Ibu Wartem diungsikan ke tempat yang lebih aman, yaitu ke rumah saudaranya. Namun, korban masih trauma berat akibat kejadian tersebut dan belum berani kembali ke lokasi rumahnya.
“Kami memprioritaskan keselamatan korban, meskipun status tanah rumah tersebut belum jelas kepemilikannya,” lanjutnya.
Masalah utama yang dihadapi dalam proses pemulihan ini adalah status tanah tempat rumah Ibu Wartem berdiri. Berdasarkan klarifikasi, tanah tersebut bukan milik pribadi Ibu Wartem, melainkan milik seseorang bernama Pandi. Hal ini sempat menjadi perdebatan di kalangan tim Destana dan pemerintah desa karena berkaitan dengan pengajuan bantuan resmi seperti Rutilahu (Rumah Tidak Layak Huni) atau bantuan dari Badan Amil Zakat Nasional (Baznas).

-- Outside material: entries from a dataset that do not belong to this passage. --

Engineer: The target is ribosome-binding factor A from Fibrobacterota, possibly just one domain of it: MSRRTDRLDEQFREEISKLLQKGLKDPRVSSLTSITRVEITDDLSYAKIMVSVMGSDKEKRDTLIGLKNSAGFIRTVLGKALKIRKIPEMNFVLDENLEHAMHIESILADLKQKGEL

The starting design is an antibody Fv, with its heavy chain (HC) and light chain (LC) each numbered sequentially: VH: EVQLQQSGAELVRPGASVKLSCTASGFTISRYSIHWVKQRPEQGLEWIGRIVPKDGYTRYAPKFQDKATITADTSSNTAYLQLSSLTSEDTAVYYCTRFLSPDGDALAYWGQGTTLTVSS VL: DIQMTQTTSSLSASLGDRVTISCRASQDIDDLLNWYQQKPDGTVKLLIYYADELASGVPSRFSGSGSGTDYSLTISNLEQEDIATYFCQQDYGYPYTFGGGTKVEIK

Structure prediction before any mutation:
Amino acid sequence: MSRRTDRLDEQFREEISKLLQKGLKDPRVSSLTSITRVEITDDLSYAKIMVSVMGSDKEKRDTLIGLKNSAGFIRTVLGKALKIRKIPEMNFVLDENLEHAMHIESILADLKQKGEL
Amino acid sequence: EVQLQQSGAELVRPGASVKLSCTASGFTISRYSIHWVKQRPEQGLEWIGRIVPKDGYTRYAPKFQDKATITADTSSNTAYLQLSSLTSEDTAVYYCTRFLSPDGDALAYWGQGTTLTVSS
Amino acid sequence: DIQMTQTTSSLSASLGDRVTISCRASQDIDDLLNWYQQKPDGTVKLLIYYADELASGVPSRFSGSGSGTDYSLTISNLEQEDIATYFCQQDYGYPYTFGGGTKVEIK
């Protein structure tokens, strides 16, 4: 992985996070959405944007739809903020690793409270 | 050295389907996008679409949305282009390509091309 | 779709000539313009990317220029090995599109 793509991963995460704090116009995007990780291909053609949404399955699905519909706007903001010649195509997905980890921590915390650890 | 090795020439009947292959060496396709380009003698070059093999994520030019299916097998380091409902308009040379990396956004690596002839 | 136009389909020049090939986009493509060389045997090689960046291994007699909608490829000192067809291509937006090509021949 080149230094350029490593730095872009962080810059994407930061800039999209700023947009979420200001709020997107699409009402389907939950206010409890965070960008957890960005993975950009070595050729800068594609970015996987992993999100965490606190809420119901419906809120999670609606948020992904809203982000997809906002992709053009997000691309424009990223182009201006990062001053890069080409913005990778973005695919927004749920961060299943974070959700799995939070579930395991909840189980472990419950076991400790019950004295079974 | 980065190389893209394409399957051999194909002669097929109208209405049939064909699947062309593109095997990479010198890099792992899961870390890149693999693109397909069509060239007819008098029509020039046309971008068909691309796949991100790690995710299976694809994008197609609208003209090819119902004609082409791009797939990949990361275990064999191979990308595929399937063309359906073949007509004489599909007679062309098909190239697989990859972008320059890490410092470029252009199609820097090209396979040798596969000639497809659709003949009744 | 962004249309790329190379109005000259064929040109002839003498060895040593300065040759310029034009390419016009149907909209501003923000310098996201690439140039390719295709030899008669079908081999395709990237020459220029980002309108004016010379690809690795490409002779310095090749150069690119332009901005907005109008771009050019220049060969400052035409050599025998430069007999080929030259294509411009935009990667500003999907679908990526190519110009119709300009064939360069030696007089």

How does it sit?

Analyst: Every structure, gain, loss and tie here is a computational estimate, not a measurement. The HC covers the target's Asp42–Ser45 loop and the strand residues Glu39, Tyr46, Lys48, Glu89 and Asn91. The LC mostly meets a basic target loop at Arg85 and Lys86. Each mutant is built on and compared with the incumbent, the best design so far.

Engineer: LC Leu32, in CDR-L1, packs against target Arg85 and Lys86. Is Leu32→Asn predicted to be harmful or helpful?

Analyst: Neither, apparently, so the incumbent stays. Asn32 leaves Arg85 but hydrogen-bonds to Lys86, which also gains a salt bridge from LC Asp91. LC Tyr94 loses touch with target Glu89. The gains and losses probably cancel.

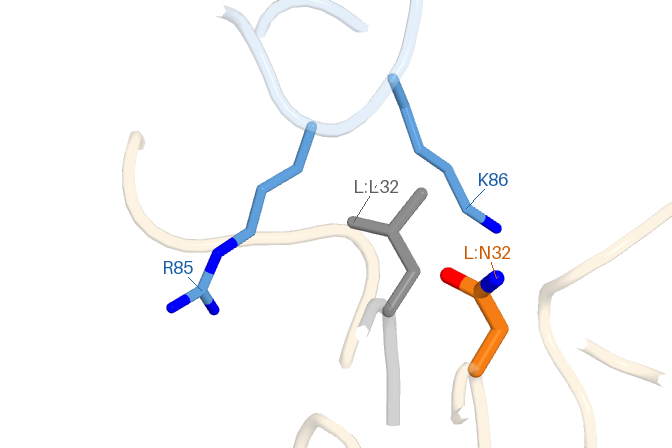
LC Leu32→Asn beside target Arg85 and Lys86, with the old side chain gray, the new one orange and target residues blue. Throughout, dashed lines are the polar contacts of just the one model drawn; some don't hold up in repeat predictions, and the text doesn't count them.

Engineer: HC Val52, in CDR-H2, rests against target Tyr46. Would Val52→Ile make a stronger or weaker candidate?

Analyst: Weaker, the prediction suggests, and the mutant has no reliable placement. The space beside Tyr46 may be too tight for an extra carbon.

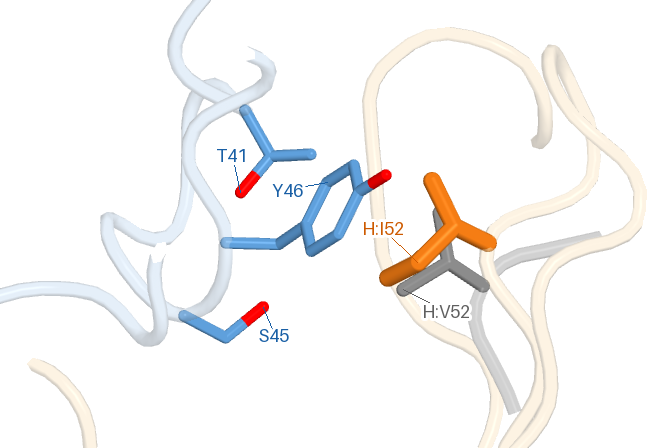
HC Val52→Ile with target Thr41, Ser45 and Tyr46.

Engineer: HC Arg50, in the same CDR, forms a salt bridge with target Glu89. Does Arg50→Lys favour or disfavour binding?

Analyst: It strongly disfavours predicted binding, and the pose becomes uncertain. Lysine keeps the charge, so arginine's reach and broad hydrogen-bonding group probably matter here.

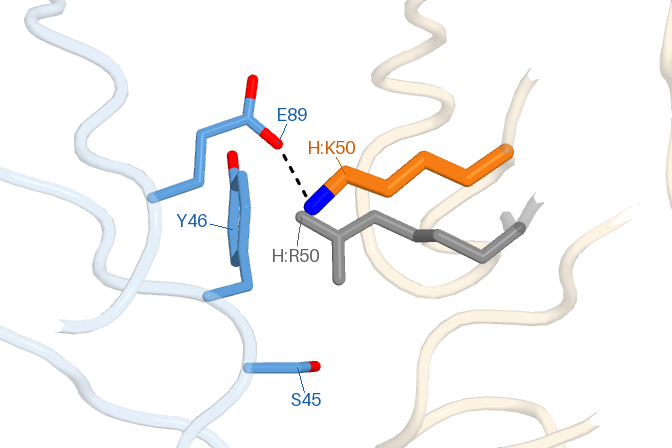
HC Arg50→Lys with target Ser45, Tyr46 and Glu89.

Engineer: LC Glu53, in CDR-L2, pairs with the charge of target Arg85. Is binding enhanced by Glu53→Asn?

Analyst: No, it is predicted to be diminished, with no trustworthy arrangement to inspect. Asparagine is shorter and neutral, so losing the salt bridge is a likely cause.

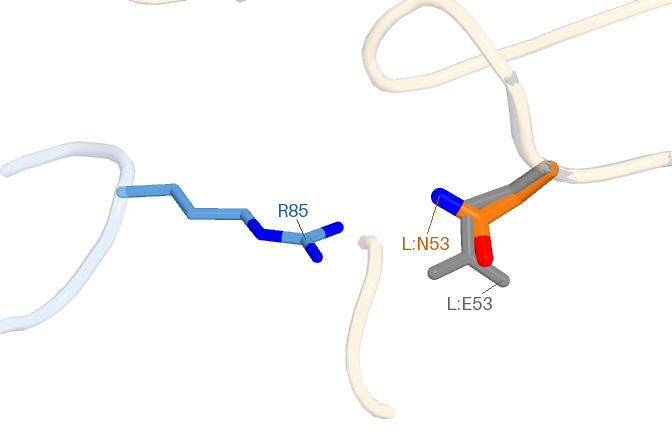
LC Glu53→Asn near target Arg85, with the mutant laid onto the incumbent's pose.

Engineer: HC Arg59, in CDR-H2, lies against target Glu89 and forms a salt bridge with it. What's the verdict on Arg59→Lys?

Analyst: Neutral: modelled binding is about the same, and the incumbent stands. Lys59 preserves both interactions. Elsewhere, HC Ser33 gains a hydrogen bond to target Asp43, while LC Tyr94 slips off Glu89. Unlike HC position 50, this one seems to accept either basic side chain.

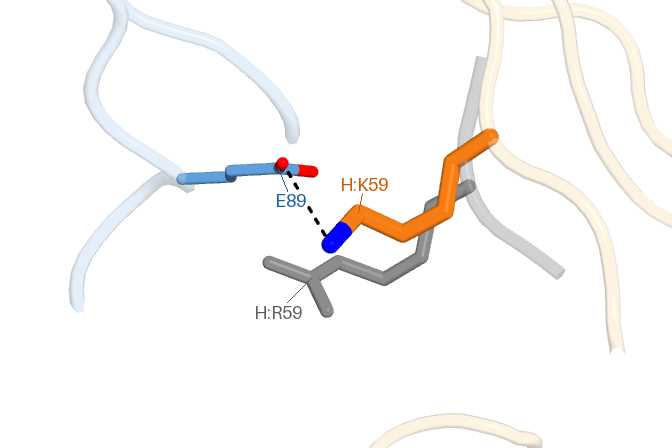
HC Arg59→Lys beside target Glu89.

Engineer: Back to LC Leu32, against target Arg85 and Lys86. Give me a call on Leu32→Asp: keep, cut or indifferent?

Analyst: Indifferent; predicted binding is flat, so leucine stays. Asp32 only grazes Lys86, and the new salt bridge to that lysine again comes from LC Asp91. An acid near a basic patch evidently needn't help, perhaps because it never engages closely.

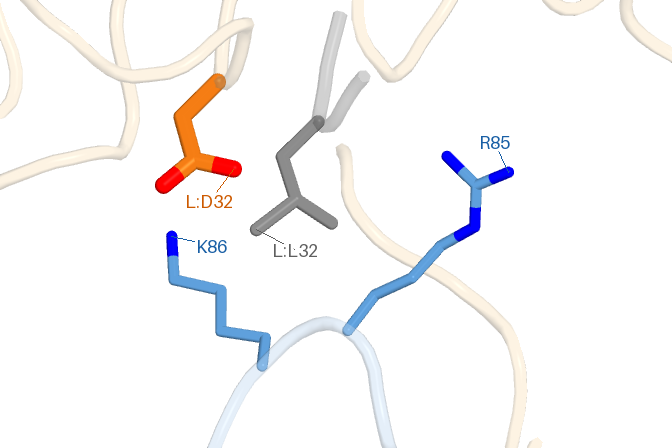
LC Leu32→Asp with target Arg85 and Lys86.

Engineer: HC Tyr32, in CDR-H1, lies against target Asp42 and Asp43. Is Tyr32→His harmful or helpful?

“Ketika ditanya siapa pemilik tanah, kami belum bisa memberikan jawaban pasti. Baru setelah dilakukan pertemuan dan klarifikasi, diketahui bahwa tanah itu milik Pak Pandi. Karena itu, bantuan seperti Rutilahu sulit diajukan jika status tanah tidak jelas,” jelas Syaikhu.